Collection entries
/---
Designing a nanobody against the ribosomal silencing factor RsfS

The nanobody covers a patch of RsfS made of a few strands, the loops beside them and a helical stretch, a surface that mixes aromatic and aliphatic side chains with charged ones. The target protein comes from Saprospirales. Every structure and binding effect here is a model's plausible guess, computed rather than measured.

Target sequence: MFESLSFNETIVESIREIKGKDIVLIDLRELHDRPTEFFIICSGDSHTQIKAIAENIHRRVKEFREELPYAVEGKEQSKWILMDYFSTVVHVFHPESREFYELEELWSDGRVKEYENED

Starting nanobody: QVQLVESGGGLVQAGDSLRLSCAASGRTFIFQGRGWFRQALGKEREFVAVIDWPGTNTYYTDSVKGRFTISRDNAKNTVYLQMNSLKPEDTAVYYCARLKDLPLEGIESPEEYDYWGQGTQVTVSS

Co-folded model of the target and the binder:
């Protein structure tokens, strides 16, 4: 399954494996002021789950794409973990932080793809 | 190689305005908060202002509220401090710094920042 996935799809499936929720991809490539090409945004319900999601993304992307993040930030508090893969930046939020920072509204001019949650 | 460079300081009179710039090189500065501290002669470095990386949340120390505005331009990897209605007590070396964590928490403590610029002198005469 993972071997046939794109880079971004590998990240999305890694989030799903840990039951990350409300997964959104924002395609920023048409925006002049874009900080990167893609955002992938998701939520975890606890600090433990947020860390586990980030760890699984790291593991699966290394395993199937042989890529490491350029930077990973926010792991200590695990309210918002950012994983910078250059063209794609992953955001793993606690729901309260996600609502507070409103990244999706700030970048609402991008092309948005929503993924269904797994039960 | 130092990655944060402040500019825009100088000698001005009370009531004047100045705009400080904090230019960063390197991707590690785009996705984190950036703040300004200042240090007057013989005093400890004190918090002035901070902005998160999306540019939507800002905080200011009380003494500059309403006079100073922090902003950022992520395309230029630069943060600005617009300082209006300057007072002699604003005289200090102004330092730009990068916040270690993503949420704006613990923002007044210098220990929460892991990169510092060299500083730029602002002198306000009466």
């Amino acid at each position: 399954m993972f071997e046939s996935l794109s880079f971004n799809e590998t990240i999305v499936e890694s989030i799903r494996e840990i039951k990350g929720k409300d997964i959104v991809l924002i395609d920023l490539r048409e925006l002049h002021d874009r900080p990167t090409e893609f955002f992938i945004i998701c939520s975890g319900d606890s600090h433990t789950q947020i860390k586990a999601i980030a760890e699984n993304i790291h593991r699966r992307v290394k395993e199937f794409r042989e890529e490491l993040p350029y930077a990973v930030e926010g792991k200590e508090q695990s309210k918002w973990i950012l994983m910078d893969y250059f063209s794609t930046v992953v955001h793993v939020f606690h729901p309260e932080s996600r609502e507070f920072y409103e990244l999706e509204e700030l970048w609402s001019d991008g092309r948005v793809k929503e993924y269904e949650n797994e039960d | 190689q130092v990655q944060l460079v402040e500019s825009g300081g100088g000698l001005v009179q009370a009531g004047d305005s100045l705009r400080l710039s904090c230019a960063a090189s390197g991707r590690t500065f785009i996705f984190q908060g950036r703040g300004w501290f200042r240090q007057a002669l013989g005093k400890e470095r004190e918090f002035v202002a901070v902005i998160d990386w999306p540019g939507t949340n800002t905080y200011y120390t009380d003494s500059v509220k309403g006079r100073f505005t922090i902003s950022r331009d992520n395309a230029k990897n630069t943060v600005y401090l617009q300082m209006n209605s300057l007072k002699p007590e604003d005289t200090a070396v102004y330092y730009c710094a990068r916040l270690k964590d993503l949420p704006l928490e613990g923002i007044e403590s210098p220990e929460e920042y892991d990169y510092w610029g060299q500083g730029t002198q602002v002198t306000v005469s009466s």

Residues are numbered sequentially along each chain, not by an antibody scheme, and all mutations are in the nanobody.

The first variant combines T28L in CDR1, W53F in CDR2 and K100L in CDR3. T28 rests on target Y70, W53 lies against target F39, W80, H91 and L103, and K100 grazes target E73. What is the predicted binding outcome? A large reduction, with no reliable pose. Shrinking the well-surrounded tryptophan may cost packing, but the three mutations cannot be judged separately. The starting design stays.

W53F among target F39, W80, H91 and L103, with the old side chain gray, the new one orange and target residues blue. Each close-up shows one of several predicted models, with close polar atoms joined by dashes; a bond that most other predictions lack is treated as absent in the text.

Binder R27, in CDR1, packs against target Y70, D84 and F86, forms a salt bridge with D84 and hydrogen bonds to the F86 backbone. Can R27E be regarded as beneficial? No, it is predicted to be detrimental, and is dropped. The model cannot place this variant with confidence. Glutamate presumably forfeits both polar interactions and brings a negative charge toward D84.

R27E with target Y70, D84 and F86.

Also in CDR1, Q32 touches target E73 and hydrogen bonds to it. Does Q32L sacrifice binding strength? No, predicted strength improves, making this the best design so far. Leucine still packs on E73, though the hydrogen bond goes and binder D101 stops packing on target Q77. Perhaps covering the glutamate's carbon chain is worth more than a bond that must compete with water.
\---
/---
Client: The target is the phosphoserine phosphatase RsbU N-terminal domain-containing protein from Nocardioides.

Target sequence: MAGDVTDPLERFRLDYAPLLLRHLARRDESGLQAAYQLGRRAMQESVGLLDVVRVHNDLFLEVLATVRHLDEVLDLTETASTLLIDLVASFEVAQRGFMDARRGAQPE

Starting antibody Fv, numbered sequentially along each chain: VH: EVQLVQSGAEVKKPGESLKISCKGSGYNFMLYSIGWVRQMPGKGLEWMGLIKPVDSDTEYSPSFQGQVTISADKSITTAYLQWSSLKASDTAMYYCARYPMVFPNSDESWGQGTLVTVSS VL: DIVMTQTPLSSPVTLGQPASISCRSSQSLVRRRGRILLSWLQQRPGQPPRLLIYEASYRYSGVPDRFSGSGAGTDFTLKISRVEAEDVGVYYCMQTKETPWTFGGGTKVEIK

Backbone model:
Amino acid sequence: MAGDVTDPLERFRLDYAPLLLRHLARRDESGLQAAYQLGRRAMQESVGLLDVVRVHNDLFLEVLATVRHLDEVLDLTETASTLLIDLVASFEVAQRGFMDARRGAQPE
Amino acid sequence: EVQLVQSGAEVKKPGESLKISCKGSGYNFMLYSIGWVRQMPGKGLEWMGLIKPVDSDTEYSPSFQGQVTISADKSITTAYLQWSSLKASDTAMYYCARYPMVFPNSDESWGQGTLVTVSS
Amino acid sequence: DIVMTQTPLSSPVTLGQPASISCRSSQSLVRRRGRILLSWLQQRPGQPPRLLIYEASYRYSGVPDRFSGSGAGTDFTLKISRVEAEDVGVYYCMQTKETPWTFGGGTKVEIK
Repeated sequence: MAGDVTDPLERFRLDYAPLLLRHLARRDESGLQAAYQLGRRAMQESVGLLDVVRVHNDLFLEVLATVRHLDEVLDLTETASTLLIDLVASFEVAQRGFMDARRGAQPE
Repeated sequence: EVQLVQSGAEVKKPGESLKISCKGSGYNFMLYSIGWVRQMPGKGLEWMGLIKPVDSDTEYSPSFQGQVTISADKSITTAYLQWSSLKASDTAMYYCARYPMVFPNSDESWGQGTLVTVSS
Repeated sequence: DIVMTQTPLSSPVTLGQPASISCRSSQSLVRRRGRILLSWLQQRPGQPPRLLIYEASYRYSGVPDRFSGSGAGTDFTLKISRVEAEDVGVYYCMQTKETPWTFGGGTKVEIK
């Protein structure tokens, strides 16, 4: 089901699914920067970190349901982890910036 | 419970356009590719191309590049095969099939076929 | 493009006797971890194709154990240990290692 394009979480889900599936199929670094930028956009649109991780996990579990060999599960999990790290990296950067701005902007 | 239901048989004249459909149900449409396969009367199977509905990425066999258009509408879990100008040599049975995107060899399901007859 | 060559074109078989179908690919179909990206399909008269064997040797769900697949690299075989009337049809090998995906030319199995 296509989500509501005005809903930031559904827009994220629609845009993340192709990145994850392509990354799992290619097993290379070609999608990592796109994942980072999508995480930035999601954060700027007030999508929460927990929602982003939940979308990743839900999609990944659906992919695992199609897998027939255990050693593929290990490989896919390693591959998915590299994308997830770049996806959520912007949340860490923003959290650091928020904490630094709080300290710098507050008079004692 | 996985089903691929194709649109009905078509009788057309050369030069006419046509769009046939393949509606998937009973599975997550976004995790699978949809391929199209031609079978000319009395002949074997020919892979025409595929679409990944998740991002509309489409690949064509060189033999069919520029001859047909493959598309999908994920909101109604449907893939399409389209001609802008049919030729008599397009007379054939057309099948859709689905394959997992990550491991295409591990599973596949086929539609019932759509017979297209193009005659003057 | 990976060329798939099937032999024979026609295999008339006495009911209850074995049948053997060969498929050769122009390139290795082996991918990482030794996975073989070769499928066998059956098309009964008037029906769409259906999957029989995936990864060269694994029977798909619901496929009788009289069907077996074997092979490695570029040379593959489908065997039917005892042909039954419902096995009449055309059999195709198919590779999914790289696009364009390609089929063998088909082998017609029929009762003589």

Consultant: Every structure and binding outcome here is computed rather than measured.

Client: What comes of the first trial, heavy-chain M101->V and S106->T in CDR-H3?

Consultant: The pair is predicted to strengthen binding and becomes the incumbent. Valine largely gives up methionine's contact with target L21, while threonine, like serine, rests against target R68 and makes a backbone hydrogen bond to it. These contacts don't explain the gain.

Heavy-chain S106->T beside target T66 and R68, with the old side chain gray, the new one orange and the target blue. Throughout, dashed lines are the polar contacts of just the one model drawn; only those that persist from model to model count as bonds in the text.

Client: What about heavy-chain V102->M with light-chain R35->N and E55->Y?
\---
Look for the string "outcome" in the data above and return every line that has it.

▶ [Exercise output]:
The first variant combines T28L in CDR1, W53F in CDR2 and K100L in CDR3. T28 rests on target Y70, W53 lies against target F39, W80, H91 and L103, and K100 grazes target E73. What is the predicted binding outcome? A large reduction, with no reliable pose. Shrinking the well-surrounded tryptophan may cost packing, but the three mutations cannot be judged separately. The starting design stays.
Consultant: Every structure and binding outcome here is computed rather than measured.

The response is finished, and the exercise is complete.